Das Dilemma zwischen dem Wunsch nach Sicherheit und dem Bedürfnis nach Neuheit und Leidenschaft ist sehr menschlich. In dieser Zwickmühle treffen manche Menschen eine Wahl, die sie sonst nicht so treffen würden. Von einem anthropologischen und evolutionärem Standpunkt aus tendieren Männer eher zu Untreue. Der Grund dafür ist, dass verschiedene Geschlechtspartner die eigenen Reproduktionschancen steigern und die Zeugung von Nachwuchs sicherstellen. 

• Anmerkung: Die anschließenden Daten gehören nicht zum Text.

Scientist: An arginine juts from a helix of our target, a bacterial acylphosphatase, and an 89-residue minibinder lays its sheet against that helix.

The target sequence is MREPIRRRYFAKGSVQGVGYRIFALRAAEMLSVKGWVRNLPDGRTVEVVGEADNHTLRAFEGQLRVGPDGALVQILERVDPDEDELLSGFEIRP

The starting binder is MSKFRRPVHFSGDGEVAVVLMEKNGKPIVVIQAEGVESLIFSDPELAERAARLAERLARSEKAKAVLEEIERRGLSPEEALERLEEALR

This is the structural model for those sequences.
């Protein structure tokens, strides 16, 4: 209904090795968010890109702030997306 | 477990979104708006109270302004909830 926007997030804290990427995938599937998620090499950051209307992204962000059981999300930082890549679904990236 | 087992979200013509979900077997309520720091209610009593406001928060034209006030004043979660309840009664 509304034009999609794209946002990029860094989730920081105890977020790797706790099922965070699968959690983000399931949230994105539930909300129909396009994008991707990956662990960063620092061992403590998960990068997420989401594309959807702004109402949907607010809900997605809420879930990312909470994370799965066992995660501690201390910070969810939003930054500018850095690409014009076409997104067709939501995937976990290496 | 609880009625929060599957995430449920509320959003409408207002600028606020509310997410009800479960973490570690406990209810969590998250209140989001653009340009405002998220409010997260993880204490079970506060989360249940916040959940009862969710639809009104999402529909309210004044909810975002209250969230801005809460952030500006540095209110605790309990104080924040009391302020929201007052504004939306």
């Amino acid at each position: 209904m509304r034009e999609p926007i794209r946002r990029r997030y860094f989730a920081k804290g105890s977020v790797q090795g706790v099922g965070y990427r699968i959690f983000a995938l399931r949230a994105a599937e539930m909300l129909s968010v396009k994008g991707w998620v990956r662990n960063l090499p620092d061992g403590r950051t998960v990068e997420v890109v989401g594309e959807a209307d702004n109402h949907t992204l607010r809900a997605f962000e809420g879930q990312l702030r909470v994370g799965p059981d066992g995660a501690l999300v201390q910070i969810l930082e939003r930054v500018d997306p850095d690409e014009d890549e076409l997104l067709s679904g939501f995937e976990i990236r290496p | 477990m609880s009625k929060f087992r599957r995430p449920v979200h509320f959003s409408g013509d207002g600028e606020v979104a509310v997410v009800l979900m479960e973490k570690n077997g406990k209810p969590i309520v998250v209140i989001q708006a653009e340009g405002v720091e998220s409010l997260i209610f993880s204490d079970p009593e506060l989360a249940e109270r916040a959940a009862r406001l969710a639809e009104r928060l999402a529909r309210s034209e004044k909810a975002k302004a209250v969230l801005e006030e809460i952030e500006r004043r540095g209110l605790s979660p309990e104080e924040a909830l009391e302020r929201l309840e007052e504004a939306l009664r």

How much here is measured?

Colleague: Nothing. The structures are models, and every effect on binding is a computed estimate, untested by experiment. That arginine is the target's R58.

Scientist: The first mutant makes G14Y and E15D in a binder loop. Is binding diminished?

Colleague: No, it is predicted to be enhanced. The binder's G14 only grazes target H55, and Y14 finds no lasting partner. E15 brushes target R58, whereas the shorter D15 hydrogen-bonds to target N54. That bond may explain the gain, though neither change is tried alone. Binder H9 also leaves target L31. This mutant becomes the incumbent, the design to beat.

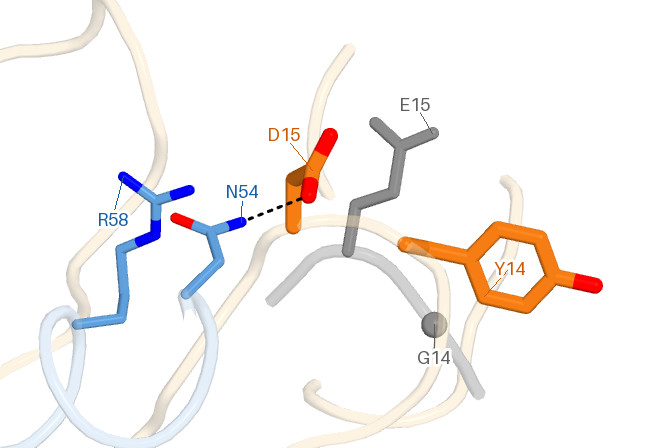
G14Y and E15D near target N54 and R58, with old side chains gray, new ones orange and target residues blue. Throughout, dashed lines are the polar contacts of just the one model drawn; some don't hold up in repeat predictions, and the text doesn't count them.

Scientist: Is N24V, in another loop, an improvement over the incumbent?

Untreue ist eine Kreuzung, von der viele verschiedene Wege abgehen. Viele dieser Wege führen zu Vergebung. Das Bedürfnis, zu vergeben und Vergebung zu erhalten, ist sehr häufig. Zusätzlich geht es nicht nur darum, die Beziehung wiederherzustellen, sondern auch darum, das eigene Selbstbild neu aufzubauen. Niemand sieht sich selbst gern als untreue Person. Wir wollen von uns selbst nicht glauben, dass wir nicht vertrauenswürdig seien und dass wir uns von unseren Leidenschaften und unserem Instinkt kontrollieren lassen.

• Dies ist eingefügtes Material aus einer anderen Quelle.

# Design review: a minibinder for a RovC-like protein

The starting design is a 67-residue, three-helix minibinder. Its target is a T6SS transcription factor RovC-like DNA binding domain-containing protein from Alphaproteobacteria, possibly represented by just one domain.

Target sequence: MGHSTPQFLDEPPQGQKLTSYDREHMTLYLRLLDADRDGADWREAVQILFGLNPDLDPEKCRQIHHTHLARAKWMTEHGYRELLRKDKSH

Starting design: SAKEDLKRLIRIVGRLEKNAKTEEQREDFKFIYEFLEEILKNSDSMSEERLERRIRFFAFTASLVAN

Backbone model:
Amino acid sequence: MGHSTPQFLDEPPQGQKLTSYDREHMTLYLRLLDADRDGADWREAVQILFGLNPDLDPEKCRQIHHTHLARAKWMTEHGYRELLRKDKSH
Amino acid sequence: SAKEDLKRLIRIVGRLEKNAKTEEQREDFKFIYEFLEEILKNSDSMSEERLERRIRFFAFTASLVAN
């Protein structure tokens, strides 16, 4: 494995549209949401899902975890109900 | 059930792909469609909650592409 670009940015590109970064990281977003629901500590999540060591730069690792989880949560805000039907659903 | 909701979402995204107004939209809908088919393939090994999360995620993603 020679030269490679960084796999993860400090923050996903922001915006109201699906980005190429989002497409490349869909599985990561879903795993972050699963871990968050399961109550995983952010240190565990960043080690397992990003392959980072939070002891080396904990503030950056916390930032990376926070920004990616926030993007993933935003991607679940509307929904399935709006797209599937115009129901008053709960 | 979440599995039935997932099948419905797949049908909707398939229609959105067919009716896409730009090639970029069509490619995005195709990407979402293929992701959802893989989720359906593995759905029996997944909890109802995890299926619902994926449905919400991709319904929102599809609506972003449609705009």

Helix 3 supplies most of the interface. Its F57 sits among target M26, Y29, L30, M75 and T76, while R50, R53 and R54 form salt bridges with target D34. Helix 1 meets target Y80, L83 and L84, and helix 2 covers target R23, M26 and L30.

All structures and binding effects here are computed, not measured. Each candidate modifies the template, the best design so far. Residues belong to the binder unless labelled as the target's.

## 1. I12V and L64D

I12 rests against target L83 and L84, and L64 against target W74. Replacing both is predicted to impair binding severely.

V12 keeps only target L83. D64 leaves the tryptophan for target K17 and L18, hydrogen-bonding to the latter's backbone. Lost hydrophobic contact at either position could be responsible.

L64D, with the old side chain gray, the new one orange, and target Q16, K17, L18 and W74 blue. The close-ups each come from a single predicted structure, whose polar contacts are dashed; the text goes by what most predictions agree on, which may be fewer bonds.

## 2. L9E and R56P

Vergebung ist in vielen Fällen der erste Schritt, um die Beziehung zu kitten. Wenn jemand sich hintergangen fühlt, dann ist Vergebung die Grundlage, auf der das Paar seine Beziehung neu gestalten kann. Vergebung ist auch die Basis, um Vertrauen, Respekt – und vielleicht sogar die Liebe – erneut zu entdecken. Andererseits wird Vergebung oft mit „seltsamen“ Ideen oder Mythen assoziiert, was verwirrend sein kann. Ins Reich der Mythen gehören die folgenden Sätze:

  • Vergebung sei immer gut.
  • Sie zeigt, dass du ein guter Mensch bist.
  • Oder auch: Verzeihen sei eine einmalige Sache.
  • Vergebung beseitige Konflikte.
  • Vergeben heiße Vergessen.
  • Vergeben bedeutet, zuzugeben, dass deine eigenen Gefühle nicht angebracht oder gerechtfertigt gewesen seien.
  • Verzeihen bedeute nicht, dass du etwas zurückverlangen darfst.

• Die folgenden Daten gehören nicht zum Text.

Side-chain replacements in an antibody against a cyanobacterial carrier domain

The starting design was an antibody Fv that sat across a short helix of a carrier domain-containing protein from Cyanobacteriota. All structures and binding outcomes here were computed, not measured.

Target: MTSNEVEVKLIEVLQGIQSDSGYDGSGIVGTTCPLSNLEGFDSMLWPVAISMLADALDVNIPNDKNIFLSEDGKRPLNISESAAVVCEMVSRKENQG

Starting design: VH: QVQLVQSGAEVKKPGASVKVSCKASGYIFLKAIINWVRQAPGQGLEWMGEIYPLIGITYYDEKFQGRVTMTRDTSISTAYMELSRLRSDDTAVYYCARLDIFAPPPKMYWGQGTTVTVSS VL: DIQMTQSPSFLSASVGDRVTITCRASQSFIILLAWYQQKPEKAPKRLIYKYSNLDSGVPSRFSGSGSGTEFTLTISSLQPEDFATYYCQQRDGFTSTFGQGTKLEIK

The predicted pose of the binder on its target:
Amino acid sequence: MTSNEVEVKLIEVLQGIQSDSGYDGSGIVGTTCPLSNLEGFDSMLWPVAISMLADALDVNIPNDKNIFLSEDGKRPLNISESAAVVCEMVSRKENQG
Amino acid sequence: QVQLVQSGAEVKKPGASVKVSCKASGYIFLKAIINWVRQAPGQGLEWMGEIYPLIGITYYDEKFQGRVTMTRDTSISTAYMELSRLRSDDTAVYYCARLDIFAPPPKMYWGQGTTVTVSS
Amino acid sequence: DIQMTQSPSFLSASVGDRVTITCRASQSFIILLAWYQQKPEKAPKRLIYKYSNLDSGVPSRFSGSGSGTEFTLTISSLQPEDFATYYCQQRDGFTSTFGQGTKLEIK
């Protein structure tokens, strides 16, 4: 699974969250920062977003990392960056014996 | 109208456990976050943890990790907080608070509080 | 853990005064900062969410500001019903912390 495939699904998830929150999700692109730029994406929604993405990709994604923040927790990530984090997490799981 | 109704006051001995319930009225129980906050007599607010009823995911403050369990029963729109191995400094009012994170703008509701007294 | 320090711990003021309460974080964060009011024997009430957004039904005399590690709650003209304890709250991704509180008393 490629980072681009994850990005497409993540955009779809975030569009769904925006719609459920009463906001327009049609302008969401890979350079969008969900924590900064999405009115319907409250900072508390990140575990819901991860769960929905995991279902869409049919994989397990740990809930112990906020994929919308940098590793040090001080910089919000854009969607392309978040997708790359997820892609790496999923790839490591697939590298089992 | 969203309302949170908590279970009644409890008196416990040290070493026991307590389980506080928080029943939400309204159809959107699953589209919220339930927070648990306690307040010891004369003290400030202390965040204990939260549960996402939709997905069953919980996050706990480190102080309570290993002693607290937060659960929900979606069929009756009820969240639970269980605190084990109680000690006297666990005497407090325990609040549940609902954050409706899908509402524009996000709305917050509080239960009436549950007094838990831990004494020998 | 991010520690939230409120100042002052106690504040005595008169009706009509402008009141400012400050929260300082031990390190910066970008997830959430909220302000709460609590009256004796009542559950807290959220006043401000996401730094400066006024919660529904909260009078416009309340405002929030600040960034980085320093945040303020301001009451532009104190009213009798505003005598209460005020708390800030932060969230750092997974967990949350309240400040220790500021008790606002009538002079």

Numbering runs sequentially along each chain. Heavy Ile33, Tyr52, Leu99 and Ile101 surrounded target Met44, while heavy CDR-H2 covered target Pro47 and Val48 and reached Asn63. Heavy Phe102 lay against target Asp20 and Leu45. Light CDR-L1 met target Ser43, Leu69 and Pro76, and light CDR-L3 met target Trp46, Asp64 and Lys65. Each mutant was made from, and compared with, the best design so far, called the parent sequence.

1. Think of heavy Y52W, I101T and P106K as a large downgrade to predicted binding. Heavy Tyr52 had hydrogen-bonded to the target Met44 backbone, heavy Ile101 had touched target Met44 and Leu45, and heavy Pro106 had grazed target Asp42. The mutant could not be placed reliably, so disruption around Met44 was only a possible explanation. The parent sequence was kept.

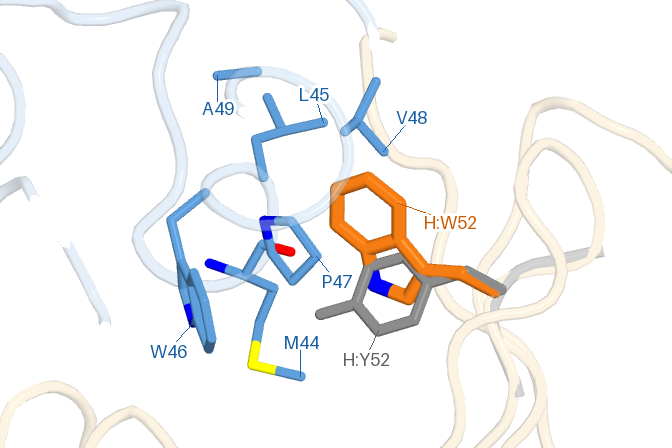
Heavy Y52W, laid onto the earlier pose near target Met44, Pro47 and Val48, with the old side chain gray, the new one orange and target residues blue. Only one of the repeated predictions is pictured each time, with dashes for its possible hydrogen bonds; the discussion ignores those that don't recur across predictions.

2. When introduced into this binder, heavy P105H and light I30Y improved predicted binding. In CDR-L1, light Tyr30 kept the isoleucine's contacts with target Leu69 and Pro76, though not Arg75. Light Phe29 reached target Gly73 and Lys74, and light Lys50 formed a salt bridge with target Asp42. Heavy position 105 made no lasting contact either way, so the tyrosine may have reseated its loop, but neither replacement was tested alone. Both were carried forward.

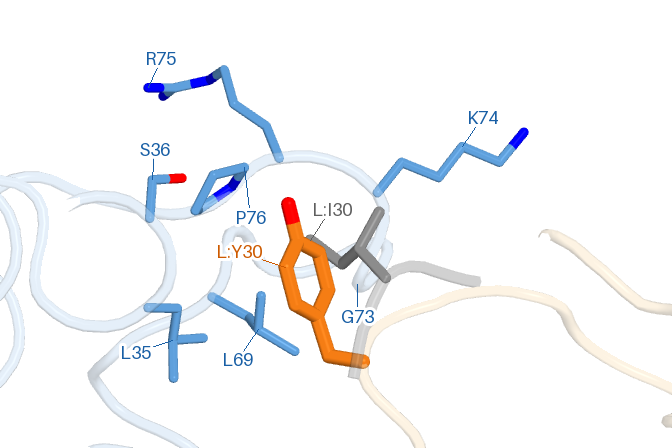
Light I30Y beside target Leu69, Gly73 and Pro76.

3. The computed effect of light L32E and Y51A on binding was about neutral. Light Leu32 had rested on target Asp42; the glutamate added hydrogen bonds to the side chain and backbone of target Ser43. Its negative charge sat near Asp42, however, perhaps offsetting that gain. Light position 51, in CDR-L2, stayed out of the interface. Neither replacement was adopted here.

Vergebung bedeutet im Gegenteil, anzuerkennen, was passiert ist. Es handelt sich dabei um einen Prozess, der das Ereignis in deine Geschichte integriert. Es ist auch ein Vorgang, während dessen die Wunde aufhört, ständig wehzutun. Manchmal bleiben Spätfolgen in Form einer Narbe zurück. Deshalb ist die Situation nie perfekt, selbst wenn ein Paar wieder zusammenkommt und einander vertraut. Bestimmte Dinge werden die beiden immer an die Untreue erinnern. Um solche Momente zu überwinden, braucht es große Stärke und Entschlossenheit.

Abschließend sei gesagt, dass Untreue vergeben, normalisiert oder ignoriert werden kann. Jeder Mensch geht auf eine andere Weise damit um. Aber die beste Wahl ist immer die, die es uns erlaubt, unser Leben weiterzuleben.